While the specific concerns that spurred the clinical hold remain unclear, Regenxbio’s claim the delay isn’t about the product itself, coupled with the absence of related adverse events, suggest “limited impact” to RGX-314’s clinical progression, Chardan analyst Gbola Amusa wrote in a Nov. 6 note to investors.
“We are not aware of any delivery system concerns or complications from the Phase I/IIa study, and we are not aware of any concerns or actions related to these third-party device suppliers or other companies using similar devices in AAV gene therapy surgical delivery systems,” a Regenxbio spokesperson said in a Wednesday statement to BioPharma Dive.
The delay is the FDA’s second clinical hold in recent days in the gene therapy space. Just last week, the FDA partially suspended Novartis’ clinical trial for the gene therapy Zolgensma (onasemnogene abeparvovec), citing inflammation risk through spinal injection.
Amusa also referenced the Novartis hold Wednesday, wondering if a Regenxbio delay on another gene therapy program could be related to those concerns. The biotech said it plans to file an Investigational New Drug application for a Batten disease gene therapy called RGX-181 in the second half of 2020, revising an earlier expectation for a filing by the end of 2019.
“It is unclear to us the extent to which the news on RGX-181’s filing timeline is related to questions on AAV9’s profile post the announced partial clinical hold on AVXS-101 intrathecal trials,” the analyst wrote, referencing Zolgensma by its clinical name.

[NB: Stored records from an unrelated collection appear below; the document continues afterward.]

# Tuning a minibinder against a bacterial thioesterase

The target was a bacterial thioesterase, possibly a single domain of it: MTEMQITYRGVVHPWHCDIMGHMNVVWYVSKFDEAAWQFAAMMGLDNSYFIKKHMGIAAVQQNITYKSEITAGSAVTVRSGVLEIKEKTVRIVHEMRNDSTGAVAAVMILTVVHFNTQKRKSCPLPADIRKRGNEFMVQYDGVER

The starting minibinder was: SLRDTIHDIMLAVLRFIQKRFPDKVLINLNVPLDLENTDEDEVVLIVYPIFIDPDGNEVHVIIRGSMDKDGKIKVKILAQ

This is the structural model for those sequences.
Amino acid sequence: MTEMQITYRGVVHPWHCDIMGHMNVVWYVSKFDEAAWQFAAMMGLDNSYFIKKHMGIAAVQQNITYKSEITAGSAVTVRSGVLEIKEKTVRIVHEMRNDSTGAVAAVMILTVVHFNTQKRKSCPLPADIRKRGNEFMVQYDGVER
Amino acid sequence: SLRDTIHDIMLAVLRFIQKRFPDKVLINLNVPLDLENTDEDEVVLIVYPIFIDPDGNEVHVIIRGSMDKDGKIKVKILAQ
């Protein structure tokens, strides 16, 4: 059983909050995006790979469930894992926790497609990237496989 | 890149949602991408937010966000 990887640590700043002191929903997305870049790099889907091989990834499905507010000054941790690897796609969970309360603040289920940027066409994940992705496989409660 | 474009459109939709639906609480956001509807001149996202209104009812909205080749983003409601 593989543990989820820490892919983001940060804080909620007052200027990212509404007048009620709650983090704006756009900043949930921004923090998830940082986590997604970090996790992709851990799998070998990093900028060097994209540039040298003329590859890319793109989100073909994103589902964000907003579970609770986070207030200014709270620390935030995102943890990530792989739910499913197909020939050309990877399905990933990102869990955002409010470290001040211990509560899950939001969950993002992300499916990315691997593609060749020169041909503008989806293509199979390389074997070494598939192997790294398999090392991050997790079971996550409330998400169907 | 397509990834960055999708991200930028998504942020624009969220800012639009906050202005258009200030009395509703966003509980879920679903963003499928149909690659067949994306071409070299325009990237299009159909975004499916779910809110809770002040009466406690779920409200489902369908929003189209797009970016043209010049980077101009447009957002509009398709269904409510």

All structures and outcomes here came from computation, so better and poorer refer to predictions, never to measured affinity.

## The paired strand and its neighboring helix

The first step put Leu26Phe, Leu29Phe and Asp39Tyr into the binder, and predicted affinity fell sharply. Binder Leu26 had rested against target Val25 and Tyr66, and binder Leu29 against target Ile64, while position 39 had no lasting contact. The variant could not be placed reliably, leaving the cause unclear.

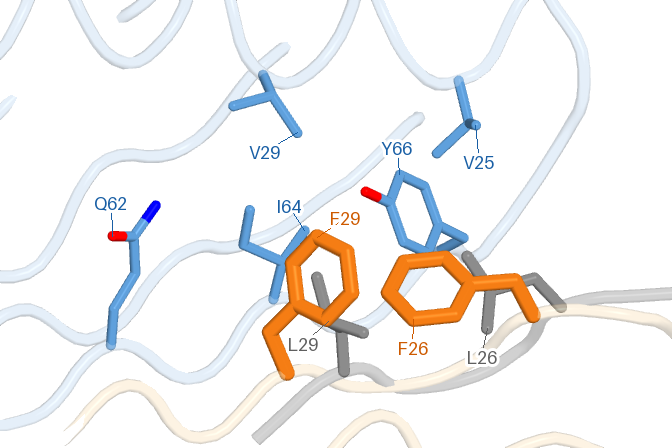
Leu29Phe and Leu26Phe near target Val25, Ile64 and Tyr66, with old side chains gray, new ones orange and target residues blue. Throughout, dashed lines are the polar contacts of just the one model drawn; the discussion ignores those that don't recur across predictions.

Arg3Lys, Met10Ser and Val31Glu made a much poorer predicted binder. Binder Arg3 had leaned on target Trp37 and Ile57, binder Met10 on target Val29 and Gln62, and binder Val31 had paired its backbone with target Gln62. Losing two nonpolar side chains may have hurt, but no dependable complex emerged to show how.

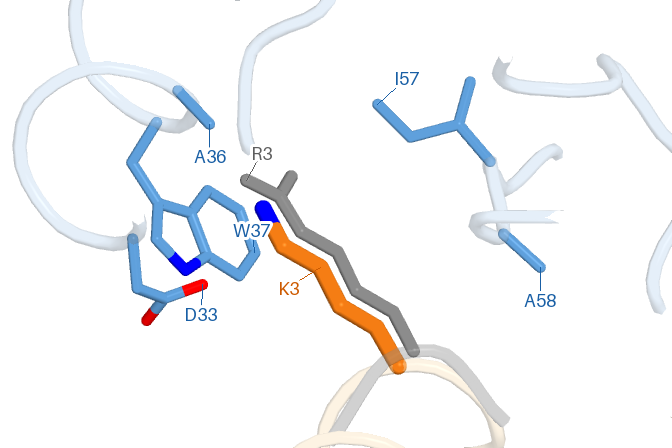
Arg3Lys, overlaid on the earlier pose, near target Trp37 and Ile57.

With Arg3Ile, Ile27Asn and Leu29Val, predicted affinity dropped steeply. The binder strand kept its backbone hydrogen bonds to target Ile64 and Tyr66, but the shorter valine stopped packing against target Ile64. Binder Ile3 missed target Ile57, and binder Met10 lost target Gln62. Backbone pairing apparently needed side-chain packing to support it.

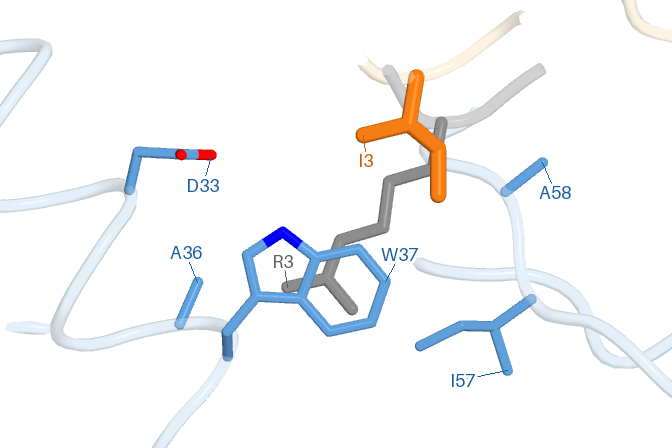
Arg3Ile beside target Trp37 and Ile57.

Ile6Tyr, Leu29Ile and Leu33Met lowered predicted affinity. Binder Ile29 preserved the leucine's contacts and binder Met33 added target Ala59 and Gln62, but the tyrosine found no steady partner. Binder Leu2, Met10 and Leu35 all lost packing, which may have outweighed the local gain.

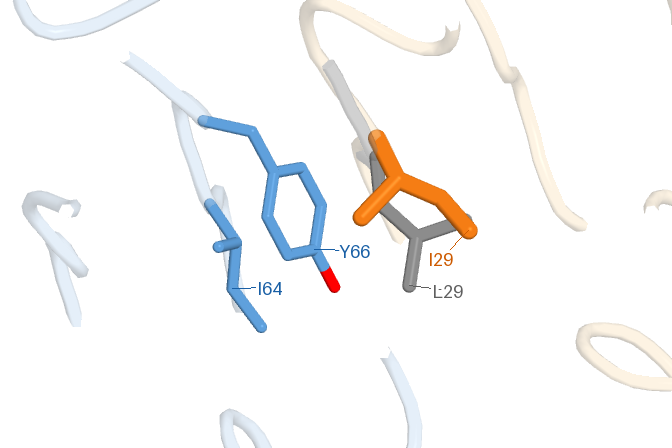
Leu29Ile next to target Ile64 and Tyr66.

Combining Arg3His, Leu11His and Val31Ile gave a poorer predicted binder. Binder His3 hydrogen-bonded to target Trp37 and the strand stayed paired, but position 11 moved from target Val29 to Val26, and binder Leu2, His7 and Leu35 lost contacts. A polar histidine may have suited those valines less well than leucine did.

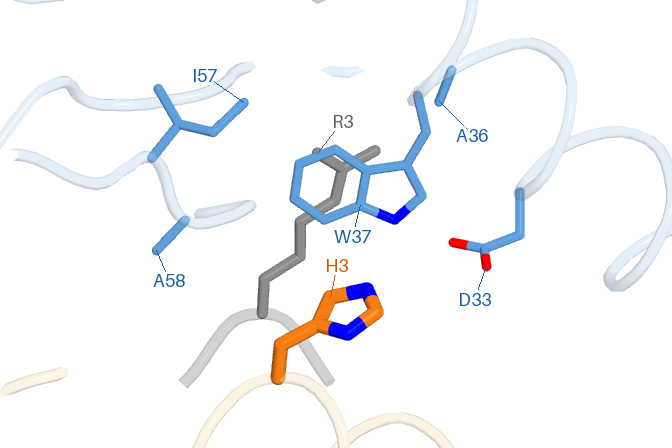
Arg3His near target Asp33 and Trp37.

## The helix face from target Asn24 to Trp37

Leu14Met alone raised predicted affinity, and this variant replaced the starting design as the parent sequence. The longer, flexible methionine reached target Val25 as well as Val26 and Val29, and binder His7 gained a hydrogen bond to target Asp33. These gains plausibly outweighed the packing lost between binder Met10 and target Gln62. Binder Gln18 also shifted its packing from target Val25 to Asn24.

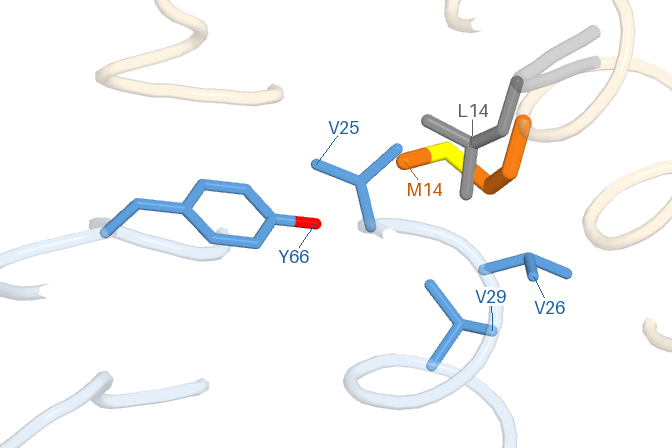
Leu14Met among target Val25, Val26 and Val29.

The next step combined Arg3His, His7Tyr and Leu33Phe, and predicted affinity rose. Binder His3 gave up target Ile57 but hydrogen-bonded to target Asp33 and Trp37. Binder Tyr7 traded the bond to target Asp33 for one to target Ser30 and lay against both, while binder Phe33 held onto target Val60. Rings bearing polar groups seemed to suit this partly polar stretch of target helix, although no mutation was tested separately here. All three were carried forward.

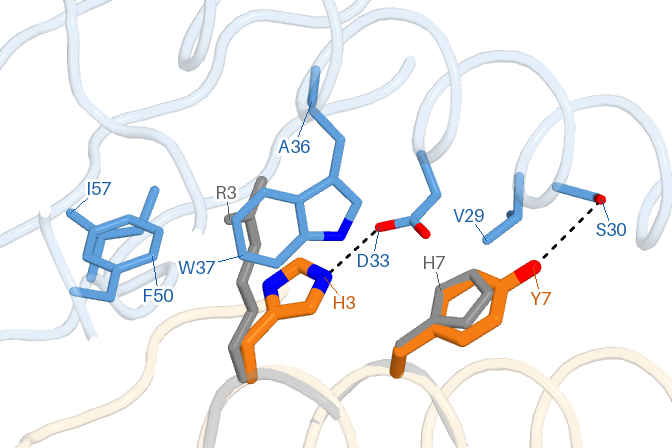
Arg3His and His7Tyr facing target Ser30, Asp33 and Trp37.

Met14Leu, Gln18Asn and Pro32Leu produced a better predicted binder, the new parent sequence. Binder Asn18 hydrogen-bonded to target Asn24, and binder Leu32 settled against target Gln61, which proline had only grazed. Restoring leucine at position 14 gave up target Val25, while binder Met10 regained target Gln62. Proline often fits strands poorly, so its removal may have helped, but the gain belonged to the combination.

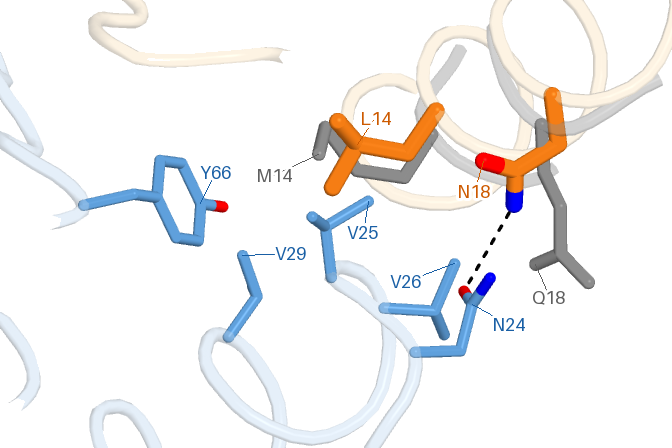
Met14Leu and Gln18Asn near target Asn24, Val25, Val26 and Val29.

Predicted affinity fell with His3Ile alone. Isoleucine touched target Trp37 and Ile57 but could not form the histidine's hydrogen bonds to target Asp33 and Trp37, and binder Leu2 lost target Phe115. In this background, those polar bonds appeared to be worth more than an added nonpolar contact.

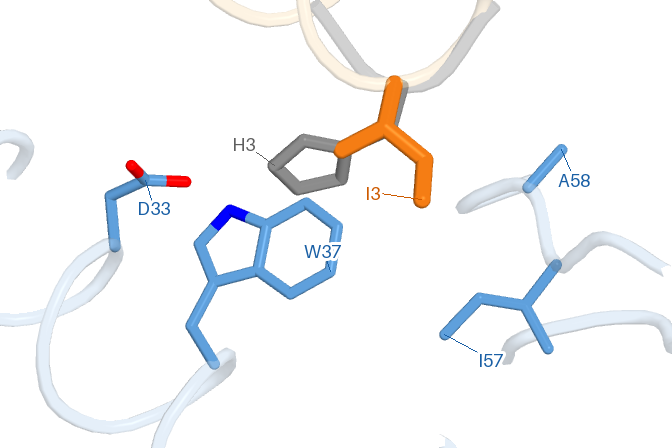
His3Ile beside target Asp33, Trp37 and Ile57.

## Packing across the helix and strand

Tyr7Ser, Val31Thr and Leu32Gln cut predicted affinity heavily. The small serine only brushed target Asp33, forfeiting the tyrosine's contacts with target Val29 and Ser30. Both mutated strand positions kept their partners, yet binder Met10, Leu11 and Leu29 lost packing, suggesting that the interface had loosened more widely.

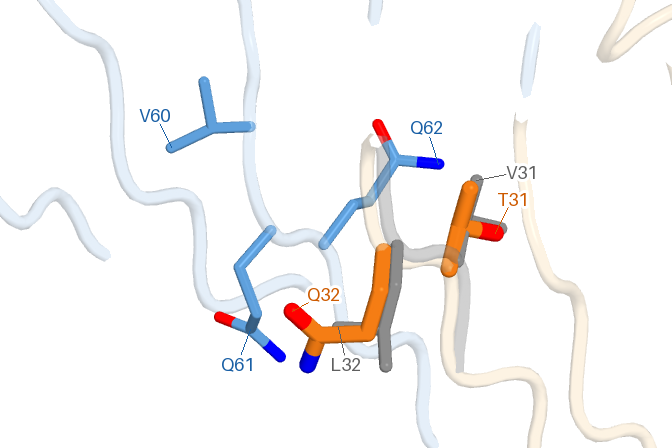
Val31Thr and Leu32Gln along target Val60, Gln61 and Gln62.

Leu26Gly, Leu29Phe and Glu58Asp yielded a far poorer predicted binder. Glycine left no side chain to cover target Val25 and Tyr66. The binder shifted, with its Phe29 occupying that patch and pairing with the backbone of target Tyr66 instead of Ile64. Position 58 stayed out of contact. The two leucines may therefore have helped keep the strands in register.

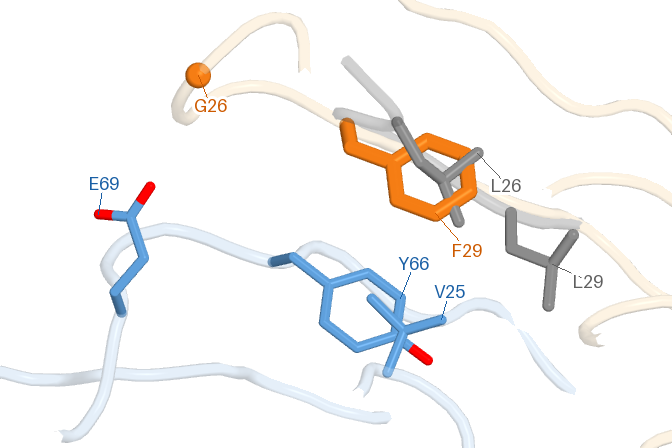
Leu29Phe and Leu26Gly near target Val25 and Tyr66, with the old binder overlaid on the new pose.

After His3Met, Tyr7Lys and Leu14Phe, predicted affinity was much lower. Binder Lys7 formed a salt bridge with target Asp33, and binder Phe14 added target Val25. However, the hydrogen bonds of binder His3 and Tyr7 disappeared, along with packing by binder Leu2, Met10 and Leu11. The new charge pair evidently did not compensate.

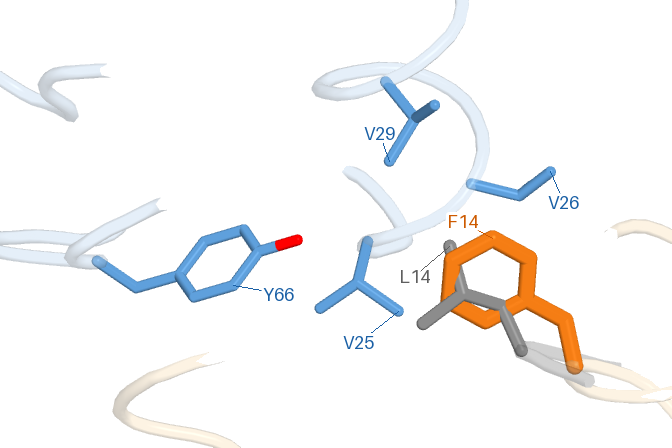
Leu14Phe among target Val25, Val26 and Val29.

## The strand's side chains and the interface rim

A company spokesperson denied that event played a role, saying the change in timeline “is not related to the partial clinical hold of the AVXS-101 study.”
Elsewhere, Regenxbio’s third quarter was marked by the company’s first meaningful revenues, coming from royalties on Zolgensma’s sales. The spinal muscular atrophy gene therapy is the first commercial product to use Regenxbio’s technology platform and brought in $9.2 million in third quarter royalties for the biotech.
The company is also set to receive an $80 million milestone payment when Zolgensma reaches $1 billion in cumulative sales.